Consumed by her pursuit of a Theory of Everything, a brilliant California scientist struggles to deal with life in and outside the lab
Doctor Esme Charbonneau Tallich’s passion is cosmology, the science of the origin of the universe; specifically, she is searching for a TOE, or a Theory of Everything. Esme is a feminist maverick, a rogue thinker. Hired as a professor of molecular biology at the University of Greater California, she prefers the “bench science” of organic chemistry at one extreme and “walking out into space” at the other. Her marriage to a TV director and aspiring stand-up comedian is rocky. Esme’s five-year-old daughter, Ollie, the sun in her galaxy, seems an enigma. Too readily diagnosed by professionals as “challenged,” even possibly autistic, she is, like Esme, a renegade thinker and creative mind. Her use of language is poetic, not deficit driven or conventional.

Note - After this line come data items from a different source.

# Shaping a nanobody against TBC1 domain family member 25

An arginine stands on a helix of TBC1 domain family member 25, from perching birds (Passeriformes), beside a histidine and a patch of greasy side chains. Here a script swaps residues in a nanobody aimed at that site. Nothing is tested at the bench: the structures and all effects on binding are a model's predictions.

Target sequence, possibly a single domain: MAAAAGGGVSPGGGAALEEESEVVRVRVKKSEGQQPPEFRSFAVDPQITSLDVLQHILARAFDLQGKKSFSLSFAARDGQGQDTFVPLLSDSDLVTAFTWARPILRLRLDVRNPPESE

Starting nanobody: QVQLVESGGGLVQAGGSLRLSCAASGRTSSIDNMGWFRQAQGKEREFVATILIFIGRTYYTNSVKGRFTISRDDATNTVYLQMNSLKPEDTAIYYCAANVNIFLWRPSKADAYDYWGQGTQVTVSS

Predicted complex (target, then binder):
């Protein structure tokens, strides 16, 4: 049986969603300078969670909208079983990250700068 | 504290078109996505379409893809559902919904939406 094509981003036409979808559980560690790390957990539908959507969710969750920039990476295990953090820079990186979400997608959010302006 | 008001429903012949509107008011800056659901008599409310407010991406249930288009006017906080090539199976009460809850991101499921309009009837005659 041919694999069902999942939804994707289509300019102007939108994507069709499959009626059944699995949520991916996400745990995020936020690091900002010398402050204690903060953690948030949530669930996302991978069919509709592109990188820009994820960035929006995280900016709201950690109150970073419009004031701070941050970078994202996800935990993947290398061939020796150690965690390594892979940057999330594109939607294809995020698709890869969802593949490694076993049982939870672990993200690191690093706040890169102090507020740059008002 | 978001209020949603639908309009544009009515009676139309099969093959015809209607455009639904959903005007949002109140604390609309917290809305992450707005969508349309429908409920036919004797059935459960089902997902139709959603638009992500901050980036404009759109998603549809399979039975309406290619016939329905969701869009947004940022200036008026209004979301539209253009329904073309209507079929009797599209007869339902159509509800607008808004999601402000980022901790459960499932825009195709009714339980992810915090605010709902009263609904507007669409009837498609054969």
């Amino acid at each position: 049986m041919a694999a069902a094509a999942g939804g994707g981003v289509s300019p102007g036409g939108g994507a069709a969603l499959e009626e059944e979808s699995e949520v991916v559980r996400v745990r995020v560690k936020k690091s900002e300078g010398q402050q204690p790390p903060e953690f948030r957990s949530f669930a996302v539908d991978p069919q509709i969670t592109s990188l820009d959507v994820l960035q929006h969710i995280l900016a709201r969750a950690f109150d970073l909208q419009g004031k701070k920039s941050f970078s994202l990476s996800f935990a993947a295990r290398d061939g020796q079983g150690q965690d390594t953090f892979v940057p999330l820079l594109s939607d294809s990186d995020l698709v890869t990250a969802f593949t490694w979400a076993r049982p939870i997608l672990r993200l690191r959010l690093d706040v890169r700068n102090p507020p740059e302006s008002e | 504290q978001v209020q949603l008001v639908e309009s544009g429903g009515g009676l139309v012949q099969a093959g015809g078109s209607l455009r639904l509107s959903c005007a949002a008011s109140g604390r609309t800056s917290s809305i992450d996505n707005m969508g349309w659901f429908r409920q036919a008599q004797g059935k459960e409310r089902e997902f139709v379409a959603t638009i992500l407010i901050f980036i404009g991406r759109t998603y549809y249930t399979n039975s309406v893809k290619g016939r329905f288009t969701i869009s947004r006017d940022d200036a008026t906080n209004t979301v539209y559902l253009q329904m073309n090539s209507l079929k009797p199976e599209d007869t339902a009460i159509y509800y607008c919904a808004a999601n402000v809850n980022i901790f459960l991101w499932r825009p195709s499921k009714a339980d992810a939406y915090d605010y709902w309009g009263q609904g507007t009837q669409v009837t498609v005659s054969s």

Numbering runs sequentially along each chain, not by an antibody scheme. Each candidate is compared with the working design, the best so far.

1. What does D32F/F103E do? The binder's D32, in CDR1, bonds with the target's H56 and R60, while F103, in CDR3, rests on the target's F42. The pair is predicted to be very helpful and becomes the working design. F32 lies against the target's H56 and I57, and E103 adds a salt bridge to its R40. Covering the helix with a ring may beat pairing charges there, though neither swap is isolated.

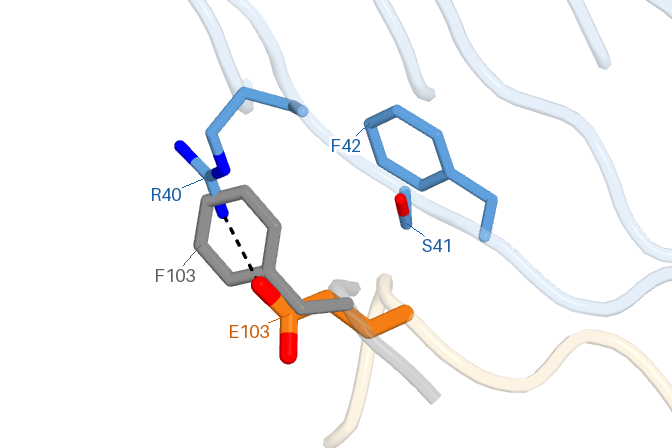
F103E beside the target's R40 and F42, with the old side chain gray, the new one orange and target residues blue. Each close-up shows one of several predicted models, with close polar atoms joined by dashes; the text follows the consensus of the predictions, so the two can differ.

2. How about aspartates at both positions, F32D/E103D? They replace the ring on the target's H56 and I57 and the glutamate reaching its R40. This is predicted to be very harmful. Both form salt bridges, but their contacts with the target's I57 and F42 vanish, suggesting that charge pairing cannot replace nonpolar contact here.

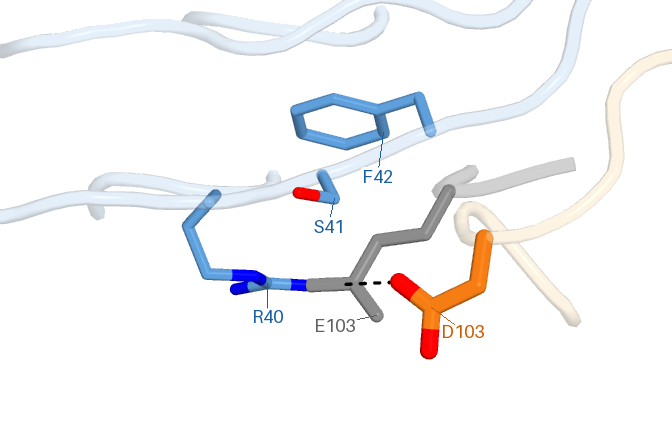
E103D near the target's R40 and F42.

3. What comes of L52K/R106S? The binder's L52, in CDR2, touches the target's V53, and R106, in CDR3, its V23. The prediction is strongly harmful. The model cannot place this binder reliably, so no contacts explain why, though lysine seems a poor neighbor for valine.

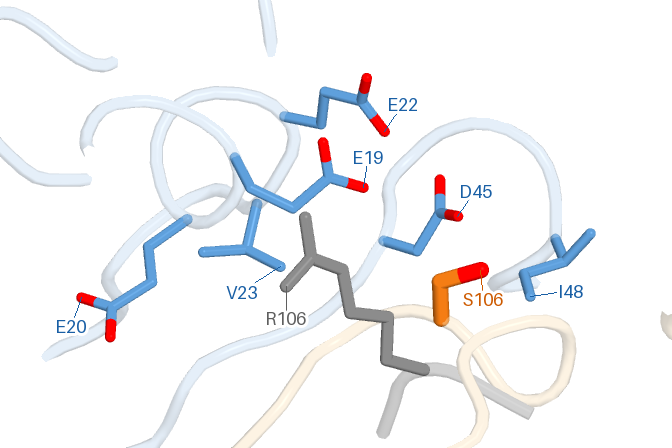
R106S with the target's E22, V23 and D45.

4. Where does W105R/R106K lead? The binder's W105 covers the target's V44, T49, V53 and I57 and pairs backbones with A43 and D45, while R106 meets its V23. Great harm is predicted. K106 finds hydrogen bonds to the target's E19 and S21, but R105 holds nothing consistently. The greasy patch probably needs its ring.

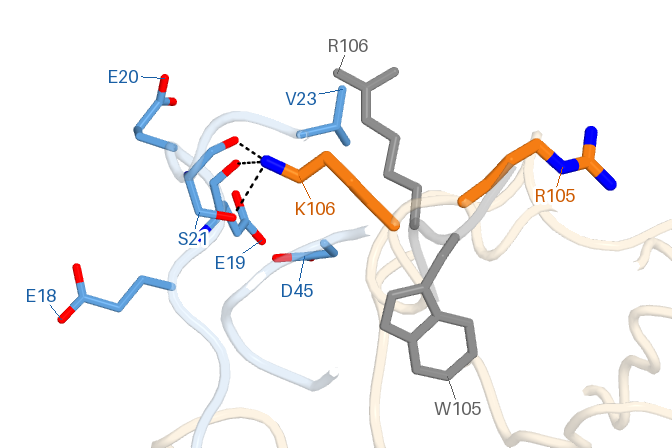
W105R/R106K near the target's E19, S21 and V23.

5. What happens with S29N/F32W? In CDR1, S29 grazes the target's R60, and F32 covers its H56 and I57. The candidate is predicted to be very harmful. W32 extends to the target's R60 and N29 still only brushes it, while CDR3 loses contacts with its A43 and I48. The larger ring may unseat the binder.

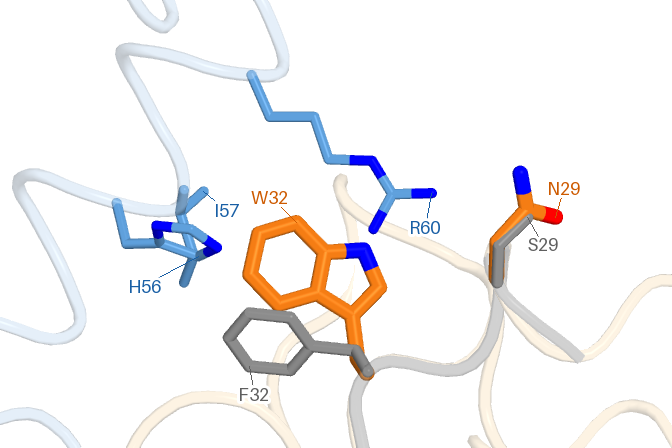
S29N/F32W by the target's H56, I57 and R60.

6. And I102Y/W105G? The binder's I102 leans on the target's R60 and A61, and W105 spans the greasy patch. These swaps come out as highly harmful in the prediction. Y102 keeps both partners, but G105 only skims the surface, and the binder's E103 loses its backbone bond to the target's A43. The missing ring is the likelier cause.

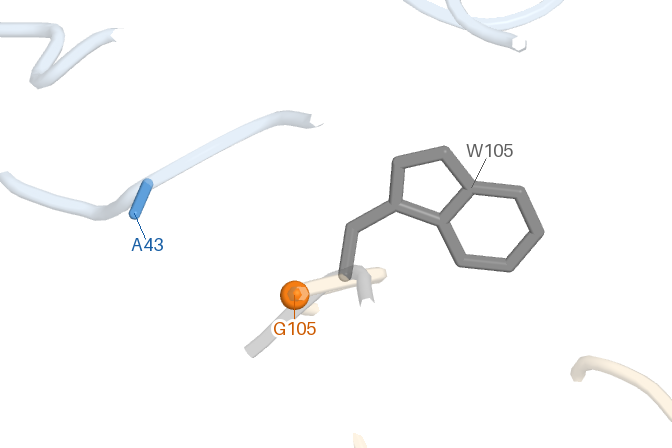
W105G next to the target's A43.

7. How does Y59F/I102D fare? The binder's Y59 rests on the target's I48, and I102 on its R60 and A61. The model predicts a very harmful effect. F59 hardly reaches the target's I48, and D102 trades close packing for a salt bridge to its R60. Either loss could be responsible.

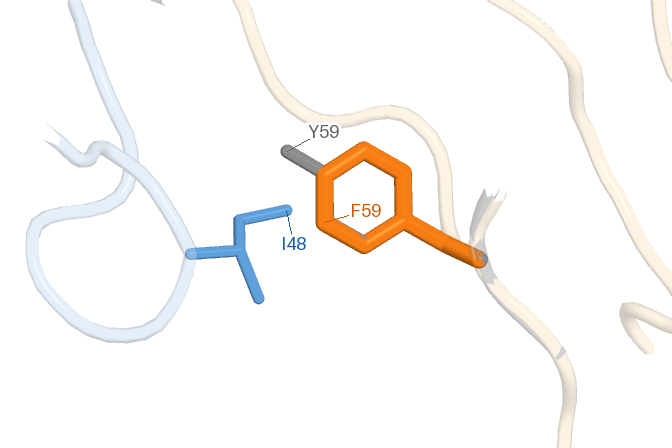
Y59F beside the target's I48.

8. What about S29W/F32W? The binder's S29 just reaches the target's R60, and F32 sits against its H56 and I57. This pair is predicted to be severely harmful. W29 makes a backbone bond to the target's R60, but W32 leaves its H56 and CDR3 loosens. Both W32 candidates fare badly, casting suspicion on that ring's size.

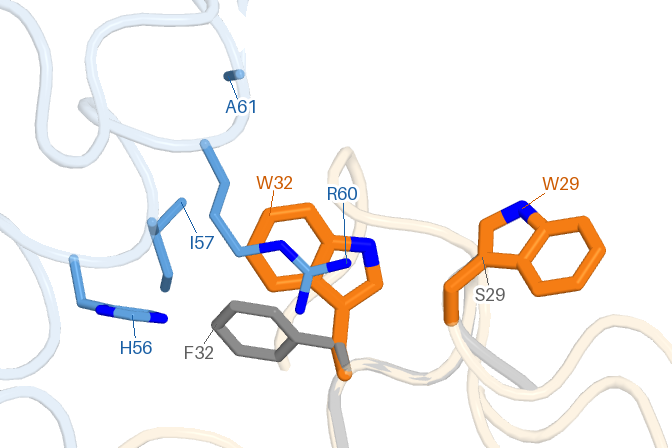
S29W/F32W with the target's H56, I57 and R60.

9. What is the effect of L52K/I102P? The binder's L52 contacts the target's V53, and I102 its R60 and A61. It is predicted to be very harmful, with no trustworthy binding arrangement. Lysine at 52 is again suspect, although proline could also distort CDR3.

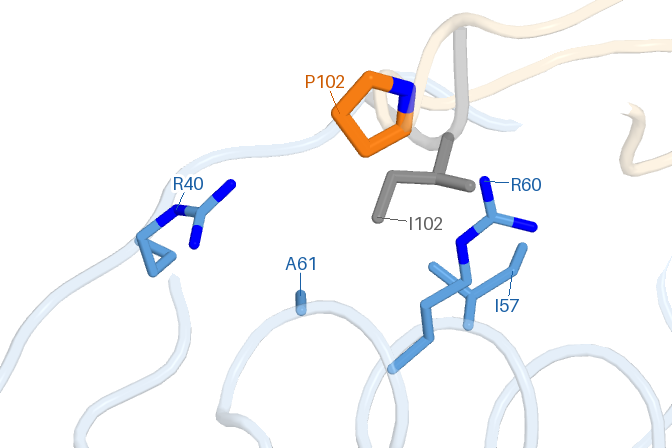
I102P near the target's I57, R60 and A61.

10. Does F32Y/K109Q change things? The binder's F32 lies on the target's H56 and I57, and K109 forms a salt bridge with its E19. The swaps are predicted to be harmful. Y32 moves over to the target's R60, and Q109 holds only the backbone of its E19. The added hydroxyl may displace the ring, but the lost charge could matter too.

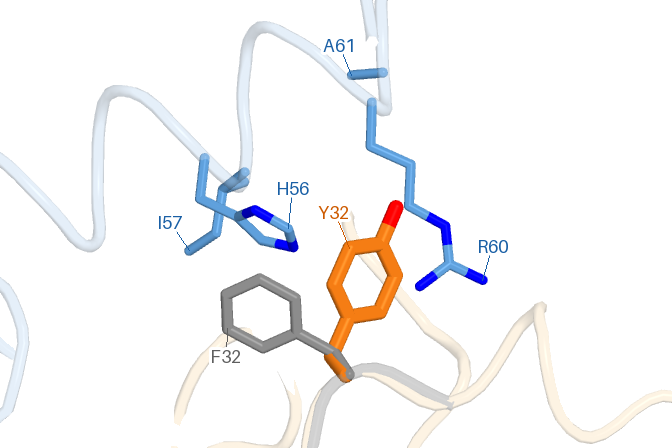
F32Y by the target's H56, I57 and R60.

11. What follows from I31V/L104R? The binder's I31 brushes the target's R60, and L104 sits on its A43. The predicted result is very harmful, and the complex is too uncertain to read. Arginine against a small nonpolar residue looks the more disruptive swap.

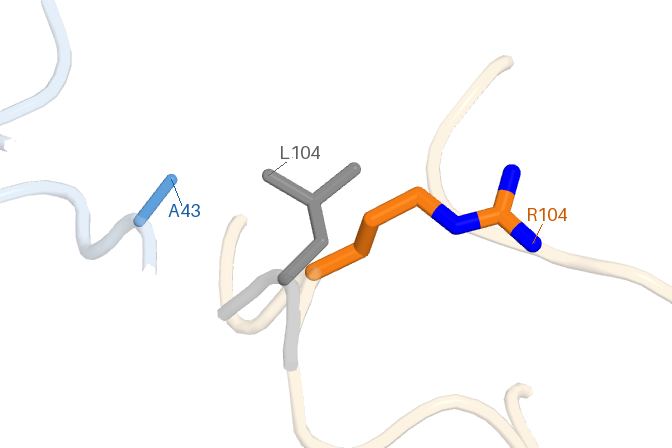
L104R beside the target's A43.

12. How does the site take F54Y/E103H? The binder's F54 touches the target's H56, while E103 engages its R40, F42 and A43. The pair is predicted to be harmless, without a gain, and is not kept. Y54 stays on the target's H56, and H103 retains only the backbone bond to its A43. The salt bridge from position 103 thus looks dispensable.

As her marriage dissolves, Esme’s struggle to maintain custody of Ollie and autonomy for herself and her work is set against the backdrop of the beckoning cosmos. Her tantalizing closeness to discovery of a grand unified theory—as psychiatric professionals, lawyers, and Esme’s estranged husband also close in on Ollie, seeking to medicate and restructure her—heightens tension while also offering hope. The discovery that Esme seeks is twofold: enlightenment and equilibrium in the troubled universes of her personal and professional lives. Saving St. Germ is a provocative, dramatic look at a single mother’s life at the edge of the universe—and the center of the human heart.